Exercise prompt: Only the lines from the start of the data through the one containing "In the starting" belong in your answer; return them exactly.

Records from a data collection:
════

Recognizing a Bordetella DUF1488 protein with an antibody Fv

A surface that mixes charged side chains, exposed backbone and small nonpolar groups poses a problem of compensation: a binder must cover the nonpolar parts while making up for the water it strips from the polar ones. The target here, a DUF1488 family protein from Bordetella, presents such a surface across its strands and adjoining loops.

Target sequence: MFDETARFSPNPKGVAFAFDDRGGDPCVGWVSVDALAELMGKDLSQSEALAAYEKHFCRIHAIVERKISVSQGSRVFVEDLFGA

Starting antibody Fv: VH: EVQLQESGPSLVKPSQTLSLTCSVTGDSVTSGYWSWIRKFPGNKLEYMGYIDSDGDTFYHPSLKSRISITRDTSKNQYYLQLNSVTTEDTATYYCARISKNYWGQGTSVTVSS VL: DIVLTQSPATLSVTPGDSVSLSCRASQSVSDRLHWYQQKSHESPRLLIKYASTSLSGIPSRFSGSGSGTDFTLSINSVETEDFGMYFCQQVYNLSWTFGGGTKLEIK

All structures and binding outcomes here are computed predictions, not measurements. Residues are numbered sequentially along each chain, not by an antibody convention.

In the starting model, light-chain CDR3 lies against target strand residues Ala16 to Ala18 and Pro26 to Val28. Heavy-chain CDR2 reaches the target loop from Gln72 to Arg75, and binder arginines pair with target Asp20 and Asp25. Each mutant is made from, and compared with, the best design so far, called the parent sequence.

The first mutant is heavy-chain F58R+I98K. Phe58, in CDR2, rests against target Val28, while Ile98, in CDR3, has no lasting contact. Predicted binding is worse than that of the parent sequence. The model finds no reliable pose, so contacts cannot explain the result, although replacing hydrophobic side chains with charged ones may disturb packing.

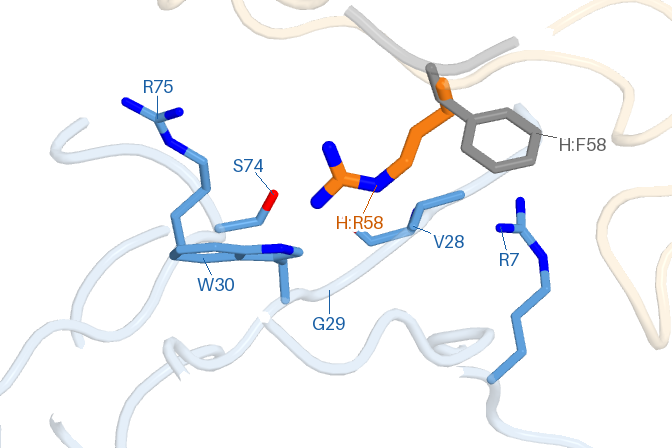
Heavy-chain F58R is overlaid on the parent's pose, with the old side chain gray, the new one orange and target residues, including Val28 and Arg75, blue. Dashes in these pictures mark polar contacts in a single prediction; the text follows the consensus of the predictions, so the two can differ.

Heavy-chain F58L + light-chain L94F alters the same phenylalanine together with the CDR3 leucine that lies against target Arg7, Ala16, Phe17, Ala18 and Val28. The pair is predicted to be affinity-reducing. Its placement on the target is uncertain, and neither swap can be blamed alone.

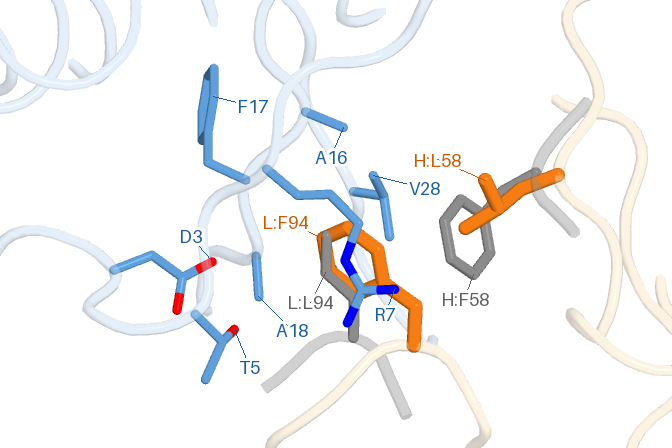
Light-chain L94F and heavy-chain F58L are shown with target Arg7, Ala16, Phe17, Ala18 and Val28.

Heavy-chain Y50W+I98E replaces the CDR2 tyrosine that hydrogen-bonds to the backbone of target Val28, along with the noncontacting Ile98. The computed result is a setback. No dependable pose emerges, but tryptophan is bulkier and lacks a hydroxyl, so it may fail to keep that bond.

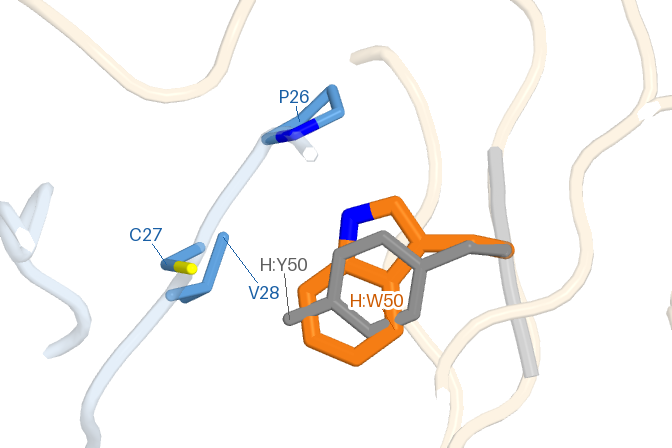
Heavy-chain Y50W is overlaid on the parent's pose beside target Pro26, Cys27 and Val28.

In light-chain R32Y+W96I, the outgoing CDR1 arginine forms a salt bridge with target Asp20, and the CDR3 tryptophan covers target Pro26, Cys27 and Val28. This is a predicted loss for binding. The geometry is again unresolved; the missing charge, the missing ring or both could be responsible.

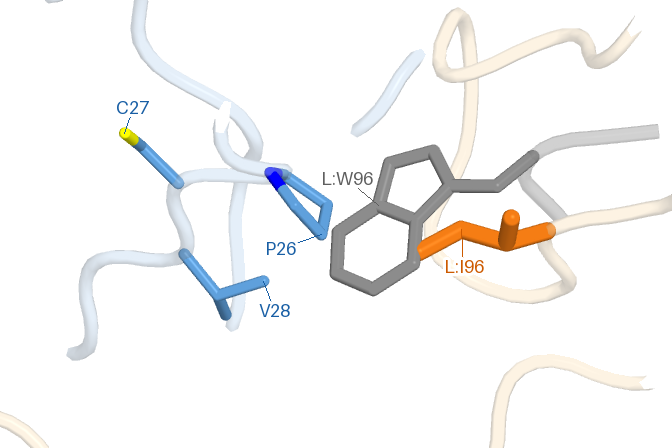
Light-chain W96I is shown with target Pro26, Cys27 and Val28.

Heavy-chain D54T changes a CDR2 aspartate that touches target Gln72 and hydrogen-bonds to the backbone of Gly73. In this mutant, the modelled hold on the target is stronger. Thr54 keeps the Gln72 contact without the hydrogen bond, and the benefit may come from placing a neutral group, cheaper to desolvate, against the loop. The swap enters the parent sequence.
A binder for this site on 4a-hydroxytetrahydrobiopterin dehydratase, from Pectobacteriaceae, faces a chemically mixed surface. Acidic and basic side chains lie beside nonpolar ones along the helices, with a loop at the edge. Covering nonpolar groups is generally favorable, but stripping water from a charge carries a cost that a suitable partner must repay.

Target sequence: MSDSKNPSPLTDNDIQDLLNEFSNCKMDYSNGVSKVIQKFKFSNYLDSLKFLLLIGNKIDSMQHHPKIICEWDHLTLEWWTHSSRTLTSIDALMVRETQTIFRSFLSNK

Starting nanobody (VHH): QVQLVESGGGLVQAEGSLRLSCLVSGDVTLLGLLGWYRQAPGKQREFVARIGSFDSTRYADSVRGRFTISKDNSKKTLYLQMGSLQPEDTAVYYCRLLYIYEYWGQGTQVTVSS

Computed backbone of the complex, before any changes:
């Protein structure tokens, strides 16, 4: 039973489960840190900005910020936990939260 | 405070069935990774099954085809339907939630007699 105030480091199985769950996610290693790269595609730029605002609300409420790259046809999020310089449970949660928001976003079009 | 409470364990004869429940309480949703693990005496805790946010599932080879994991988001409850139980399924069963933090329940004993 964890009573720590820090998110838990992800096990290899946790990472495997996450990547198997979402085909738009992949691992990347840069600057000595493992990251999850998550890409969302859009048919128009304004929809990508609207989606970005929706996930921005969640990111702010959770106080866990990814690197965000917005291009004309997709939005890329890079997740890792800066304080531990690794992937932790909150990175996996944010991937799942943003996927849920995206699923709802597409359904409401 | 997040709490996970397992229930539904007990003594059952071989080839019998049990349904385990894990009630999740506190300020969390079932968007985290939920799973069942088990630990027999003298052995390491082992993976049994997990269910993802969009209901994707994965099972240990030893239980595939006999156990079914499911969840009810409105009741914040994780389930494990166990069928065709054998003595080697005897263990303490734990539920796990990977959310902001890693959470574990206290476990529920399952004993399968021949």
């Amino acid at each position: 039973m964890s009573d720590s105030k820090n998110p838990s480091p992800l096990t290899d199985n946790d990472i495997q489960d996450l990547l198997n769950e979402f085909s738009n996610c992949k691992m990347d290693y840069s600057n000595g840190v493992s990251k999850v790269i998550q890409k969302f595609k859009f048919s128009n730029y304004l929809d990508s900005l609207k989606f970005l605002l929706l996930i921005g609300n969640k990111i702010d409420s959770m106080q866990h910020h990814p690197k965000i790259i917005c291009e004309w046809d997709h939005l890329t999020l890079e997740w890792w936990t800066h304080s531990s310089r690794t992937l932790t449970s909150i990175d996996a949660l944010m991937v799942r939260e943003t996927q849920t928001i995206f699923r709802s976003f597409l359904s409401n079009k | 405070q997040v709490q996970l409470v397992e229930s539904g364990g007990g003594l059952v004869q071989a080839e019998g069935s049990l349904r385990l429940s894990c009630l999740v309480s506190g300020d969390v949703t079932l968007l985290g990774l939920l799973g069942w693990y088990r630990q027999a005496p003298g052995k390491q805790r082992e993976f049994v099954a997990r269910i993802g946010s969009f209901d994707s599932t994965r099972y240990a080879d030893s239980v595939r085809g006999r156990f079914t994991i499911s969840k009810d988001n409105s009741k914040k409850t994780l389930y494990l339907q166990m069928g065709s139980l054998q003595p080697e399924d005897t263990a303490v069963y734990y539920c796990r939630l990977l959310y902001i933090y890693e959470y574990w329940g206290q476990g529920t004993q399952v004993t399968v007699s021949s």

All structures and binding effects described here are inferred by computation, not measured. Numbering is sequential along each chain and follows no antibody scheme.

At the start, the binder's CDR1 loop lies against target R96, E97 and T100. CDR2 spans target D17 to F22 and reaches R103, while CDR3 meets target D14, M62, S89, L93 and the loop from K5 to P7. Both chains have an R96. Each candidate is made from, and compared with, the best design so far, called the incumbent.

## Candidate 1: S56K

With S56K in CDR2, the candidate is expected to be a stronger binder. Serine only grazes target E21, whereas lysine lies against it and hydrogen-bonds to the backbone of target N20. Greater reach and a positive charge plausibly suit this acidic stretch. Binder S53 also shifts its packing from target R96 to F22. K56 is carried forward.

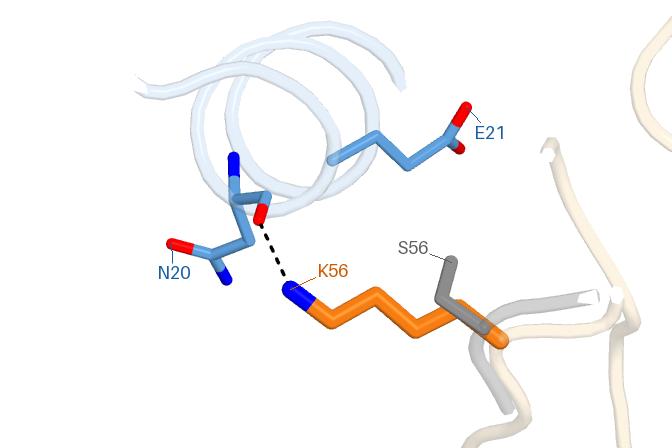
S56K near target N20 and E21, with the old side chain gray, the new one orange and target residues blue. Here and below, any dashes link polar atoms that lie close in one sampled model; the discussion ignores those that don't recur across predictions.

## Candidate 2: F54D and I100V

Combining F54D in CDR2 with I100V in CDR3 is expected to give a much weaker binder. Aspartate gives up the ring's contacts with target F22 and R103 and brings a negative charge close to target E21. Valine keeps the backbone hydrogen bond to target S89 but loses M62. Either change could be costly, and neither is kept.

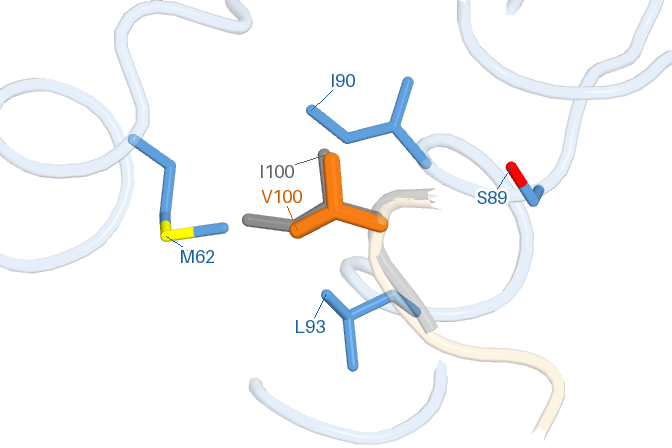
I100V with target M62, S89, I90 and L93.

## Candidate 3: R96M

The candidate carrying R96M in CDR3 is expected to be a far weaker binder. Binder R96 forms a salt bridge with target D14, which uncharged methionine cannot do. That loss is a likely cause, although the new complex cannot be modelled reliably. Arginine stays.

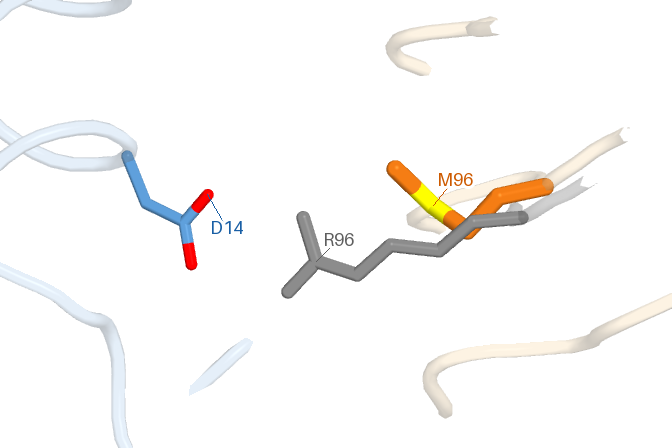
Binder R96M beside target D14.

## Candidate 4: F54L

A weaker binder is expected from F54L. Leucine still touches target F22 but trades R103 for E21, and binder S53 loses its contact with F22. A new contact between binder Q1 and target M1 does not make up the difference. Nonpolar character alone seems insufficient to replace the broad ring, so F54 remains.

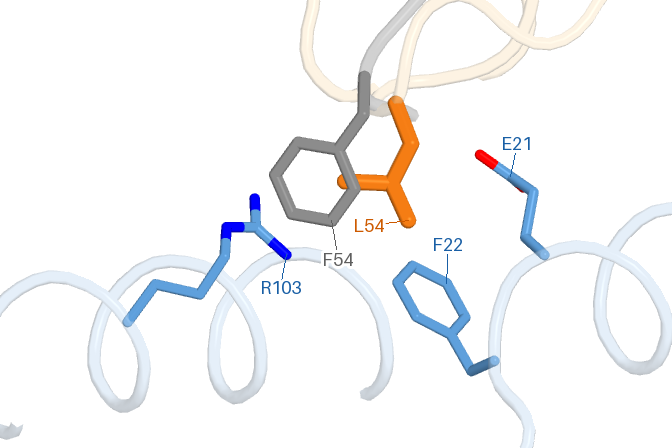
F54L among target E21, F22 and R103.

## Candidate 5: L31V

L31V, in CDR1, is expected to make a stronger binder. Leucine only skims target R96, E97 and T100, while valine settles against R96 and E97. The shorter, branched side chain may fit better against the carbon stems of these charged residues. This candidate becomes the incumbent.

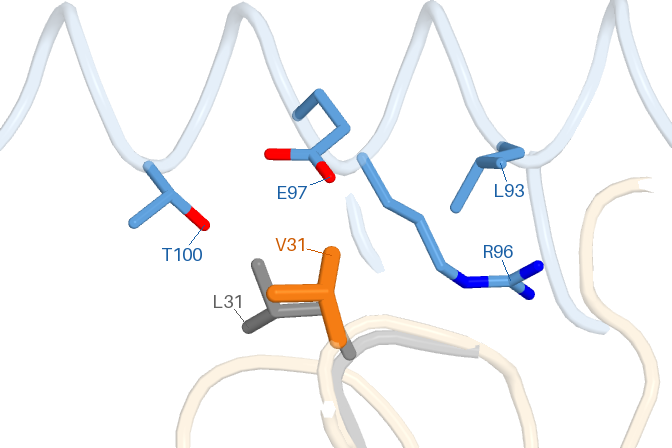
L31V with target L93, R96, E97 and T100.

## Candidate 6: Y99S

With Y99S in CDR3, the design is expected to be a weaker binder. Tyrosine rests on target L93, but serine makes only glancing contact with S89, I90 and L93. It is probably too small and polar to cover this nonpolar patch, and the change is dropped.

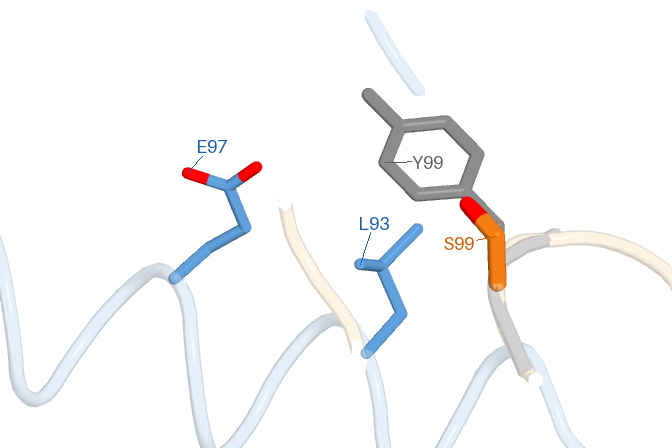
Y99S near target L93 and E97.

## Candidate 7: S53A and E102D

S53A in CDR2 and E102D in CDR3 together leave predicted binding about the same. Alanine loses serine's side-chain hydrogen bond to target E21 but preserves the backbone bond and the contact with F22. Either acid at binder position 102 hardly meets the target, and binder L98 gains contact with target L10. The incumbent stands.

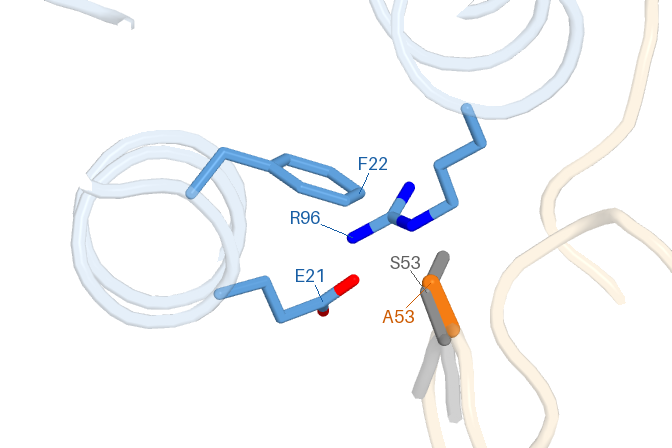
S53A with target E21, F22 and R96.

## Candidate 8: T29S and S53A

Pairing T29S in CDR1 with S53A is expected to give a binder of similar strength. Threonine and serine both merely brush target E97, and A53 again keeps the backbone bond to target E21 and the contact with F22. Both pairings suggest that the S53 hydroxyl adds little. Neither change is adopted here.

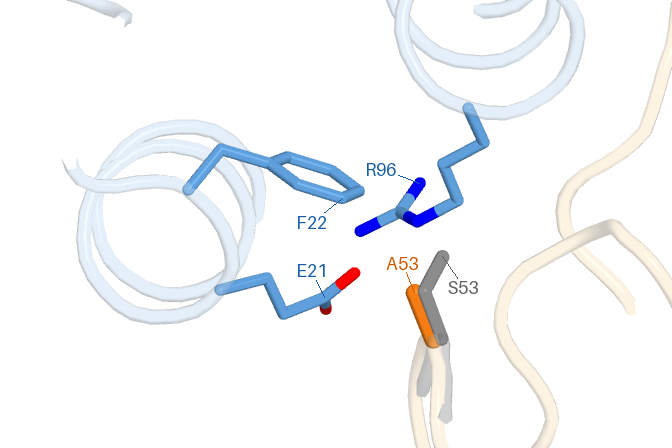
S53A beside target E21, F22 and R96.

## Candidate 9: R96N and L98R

════

Answer to this problem:
Recognizing a Bordetella DUF1488 protein with an antibody Fv

A surface that mixes charged side chains, exposed backbone and small nonpolar groups poses a problem of compensation: a binder must cover the nonpolar parts while making up for the water it strips from the polar ones. The target here, a DUF1488 family protein from Bordetella, presents such a surface across its strands and adjoining loops.

Target sequence: MFDETARFSPNPKGVAFAFDDRGGDPCVGWVSVDALAELMGKDLSQSEALAAYEKHFCRIHAIVERKISVSQGSRVFVEDLFGA

Starting antibody Fv: VH: EVQLQESGPSLVKPSQTLSLTCSVTGDSVTSGYWSWIRKFPGNKLEYMGYIDSDGDTFYHPSLKSRISITRDTSKNQYYLQLNSVTTEDTATYYCARISKNYWGQGTSVTVSS VL: DIVLTQSPATLSVTPGDSVSLSCRASQSVSDRLHWYQQKSHESPRLLIKYASTSLSGIPSRFSGSGSGTDFTLSINSVETEDFGMYFCQQVYNLSWTFGGGTKLEIK

All structures and binding outcomes here are computed predictions, not measurements. Residues are numbered sequentially along each chain, not by an antibody convention.

In the starting model, light-chain CDR3 lies against target strand residues Ala16 to Ala18 and Pro26 to Val28. Heavy-chain CDR2 reaches the target loop from Gln72 to Arg75, and binder arginines pair with target Asp20 and Asp25. Each mutant is made from, and compared with, the best design so far, called the parent sequence.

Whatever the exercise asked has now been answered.